→ **BRIEF**: Please print every record below exactly as written, leaving out the pictures.

(Records contained in a dataset)
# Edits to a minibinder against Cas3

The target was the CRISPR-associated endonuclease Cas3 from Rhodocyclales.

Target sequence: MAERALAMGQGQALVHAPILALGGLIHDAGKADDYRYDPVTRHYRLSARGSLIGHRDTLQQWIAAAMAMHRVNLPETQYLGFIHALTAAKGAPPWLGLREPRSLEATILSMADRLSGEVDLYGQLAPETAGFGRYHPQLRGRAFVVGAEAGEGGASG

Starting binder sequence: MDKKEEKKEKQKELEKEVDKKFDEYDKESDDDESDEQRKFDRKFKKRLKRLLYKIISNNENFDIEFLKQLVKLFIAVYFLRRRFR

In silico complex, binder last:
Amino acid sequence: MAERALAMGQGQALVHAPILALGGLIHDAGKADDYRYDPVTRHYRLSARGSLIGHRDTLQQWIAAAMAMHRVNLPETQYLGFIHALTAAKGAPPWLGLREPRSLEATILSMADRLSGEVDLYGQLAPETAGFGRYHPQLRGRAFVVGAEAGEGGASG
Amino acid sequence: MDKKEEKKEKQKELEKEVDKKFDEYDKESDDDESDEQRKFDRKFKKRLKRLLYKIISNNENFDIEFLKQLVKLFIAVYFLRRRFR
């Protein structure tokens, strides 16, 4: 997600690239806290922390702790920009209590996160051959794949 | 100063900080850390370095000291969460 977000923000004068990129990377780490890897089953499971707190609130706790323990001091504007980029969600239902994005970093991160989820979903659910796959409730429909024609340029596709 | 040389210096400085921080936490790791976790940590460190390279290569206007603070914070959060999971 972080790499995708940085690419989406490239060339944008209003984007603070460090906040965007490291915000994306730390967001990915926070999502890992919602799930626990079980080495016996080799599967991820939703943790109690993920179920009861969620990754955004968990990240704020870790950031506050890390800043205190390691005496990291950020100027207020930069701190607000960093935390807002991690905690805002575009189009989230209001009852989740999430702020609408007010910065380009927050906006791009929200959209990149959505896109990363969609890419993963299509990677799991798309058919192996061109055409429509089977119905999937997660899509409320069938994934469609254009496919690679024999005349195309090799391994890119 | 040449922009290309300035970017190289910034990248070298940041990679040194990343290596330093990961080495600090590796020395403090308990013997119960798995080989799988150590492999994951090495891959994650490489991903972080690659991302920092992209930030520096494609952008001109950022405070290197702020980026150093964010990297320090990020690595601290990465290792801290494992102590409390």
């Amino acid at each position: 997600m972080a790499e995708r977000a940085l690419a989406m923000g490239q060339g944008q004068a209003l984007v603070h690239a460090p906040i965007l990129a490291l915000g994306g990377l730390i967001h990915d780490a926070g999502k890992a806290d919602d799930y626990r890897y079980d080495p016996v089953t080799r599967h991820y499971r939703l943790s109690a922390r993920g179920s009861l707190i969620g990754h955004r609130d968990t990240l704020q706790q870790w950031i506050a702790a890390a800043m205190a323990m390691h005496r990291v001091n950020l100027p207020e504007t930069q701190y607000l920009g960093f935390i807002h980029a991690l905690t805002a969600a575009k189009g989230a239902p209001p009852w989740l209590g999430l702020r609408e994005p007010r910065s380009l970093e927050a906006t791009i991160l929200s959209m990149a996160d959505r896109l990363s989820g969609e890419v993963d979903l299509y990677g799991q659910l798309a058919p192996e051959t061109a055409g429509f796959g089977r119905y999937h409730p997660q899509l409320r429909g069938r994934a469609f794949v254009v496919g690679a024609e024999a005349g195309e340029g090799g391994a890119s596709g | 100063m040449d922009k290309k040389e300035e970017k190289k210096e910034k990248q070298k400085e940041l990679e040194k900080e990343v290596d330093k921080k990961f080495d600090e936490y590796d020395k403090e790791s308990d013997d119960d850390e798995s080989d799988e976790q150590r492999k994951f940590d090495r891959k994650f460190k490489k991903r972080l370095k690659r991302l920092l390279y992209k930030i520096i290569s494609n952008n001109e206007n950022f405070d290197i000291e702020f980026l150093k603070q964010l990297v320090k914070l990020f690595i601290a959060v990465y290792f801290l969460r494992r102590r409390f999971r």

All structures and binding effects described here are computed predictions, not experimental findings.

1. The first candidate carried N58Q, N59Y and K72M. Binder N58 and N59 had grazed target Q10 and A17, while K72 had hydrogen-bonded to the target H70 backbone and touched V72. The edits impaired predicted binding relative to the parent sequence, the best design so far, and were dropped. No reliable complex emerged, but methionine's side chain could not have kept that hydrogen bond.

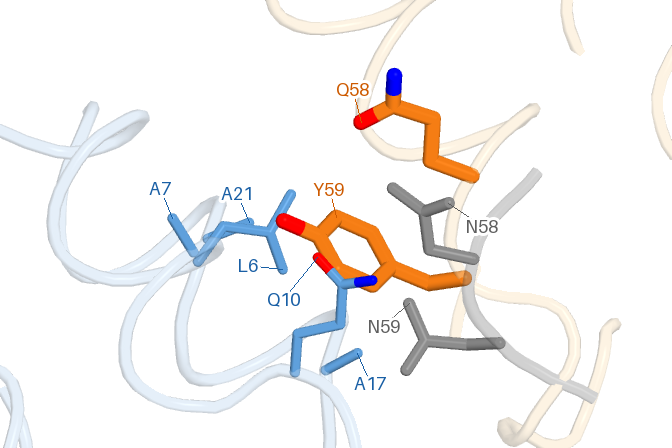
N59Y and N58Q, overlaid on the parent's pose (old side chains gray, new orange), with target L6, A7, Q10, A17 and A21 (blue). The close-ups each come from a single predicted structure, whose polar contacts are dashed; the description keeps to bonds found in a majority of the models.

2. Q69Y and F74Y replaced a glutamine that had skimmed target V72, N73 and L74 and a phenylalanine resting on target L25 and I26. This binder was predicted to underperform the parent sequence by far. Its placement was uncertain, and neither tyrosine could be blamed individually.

→ **FINAL ANSWER**:
# Edits to a minibinder against Cas3

The target was the CRISPR-associated endonuclease Cas3 from Rhodocyclales.

Target sequence: MAERALAMGQGQALVHAPILALGGLIHDAGKADDYRYDPVTRHYRLSARGSLIGHRDTLQQWIAAAMAMHRVNLPETQYLGFIHALTAAKGAPPWLGLREPRSLEATILSMADRLSGEVDLYGQLAPETAGFGRYHPQLRGRAFVVGAEAGEGGASG

Starting binder sequence: MDKKEEKKEKQKELEKEVDKKFDEYDKESDDDESDEQRKFDRKFKKRLKRLLYKIISNNENFDIEFLKQLVKLFIAVYFLRRRFR

In silico complex, binder last:
Amino acid sequence: MAERALAMGQGQALVHAPILALGGLIHDAGKADDYRYDPVTRHYRLSARGSLIGHRDTLQQWIAAAMAMHRVNLPETQYLGFIHALTAAKGAPPWLGLREPRSLEATILSMADRLSGEVDLYGQLAPETAGFGRYHPQLRGRAFVVGAEAGEGGASG
Amino acid sequence: MDKKEEKKEKQKELEKEVDKKFDEYDKESDDDESDEQRKFDRKFKKRLKRLLYKIISNNENFDIEFLKQLVKLFIAVYFLRRRFR
């Protein structure tokens, strides 16, 4: 997600690239806290922390702790920009209590996160051959794949 | 100063900080850390370095000291969460 977000923000004068990129990377780490890897089953499971707190609130706790323990001091504007980029969600239902994005970093991160989820979903659910796959409730429909024609340029596709 | 040389210096400085921080936490790791976790940590460190390279290569206007603070914070959060999971 972080790499995708940085690419989406490239060339944008209003984007603070460090906040965007490291915000994306730390967001990915926070999502890992919602799930626990079980080495016996080799599967991820939703943790109690993920179920009861969620990754955004968990990240704020870790950031506050890390800043205190390691005496990291950020100027207020930069701190607000960093935390807002991690905690805002575009189009989230209001009852989740999430702020609408007010910065380009927050906006791009929200959209990149959505896109990363969609890419993963299509990677799991798309058919192996061109055409429509089977119905999937997660899509409320069938994934469609254009496919690679024999005349195309090799391994890119 | 040449922009290309300035970017190289910034990248070298940041990679040194990343290596330093990961080495600090590796020395403090308990013997119960798995080989799988150590492999994951090495891959994650490489991903972080690659991302920092992209930030520096494609952008001109950022405070290197702020980026150093964010990297320090990020690595601290990465290792801290494992102590409390």
């Amino acid at each position: 997600m972080a790499e995708r977000a940085l690419a989406m923000g490239q060339g944008q004068a209003l984007v603070h690239a460090p906040i965007l990129a490291l915000g994306g990377l730390i967001h990915d780490a926070g999502k890992a806290d919602d799930y626990r890897y079980d080495p016996v089953t080799r599967h991820y499971r939703l943790s109690a922390r993920g179920s009861l707190i969620g990754h955004r609130d968990t990240l704020q706790q870790w950031i506050a702790a890390a800043m205190a323990m390691h005496r990291v001091n950020l100027p207020e504007t930069q701190y607000l920009g960093f935390i807002h980029a991690l905690t805002a969600a575009k189009g989230a239902p209001p009852w989740l209590g999430l702020r609408e994005p007010r910065s380009l970093e927050a906006t791009i991160l929200s959209m990149a996160d959505r896109l990363s989820g969609e890419v993963d979903l299509y990677g799991q659910l798309a058919p192996e051959t061109a055409g429509f796959g089977r119905y999937h409730p997660q899509l409320r429909g069938r994934a469609f794949v254009v496919g690679a024609e024999a005349g195309e340029g090799g391994a890119s596709g | 100063m040449d922009k290309k040389e300035e970017k190289k210096e910034k990248q070298k400085e940041l990679e040194k900080e990343v290596d330093k921080k990961f080495d600090e936490y590796d020395k403090e790791s308990d013997d119960d850390e798995s080989d799988e976790q150590r492999k994951f940590d090495r891959k994650f460190k490489k991903r972080l370095k690659r991302l920092l390279y992209k930030i520096i290569s494609n952008n001109e206007n950022f405070d290197i000291e702020f980026l150093k603070q964010l990297v320090k914070l990020f690595i601290a959060v990465y290792f801290l969460r494992r102590r409390f999971r």

All structures and binding effects described here are computed predictions, not experimental findings.

1. The first candidate carried N58Q, N59Y and K72M. Binder N58 and N59 had grazed target Q10 and A17, while K72 had hydrogen-bonded to the target H70 backbone and touched V72. The edits impaired predicted binding relative to the parent sequence, the best design so far, and were dropped. No reliable complex emerged, but methionine's side chain could not have kept that hydrogen bond.

N59Y and N58Q, overlaid on the parent's pose (old side chains gray, new orange), with target L6, A7, Q10, A17 and A21 (blue). The close-ups each come from a single predicted structure, whose polar contacts are dashed; the description keeps to bonds found in a majority of the models.

2. Q69Y and F74Y replaced a glutamine that had skimmed target V72, N73 and L74 and a phenylalanine resting on target L25 and I26. This binder was predicted to underperform the parent sequence by far. Its placement was uncertain, and neither tyrosine could be blamed individually.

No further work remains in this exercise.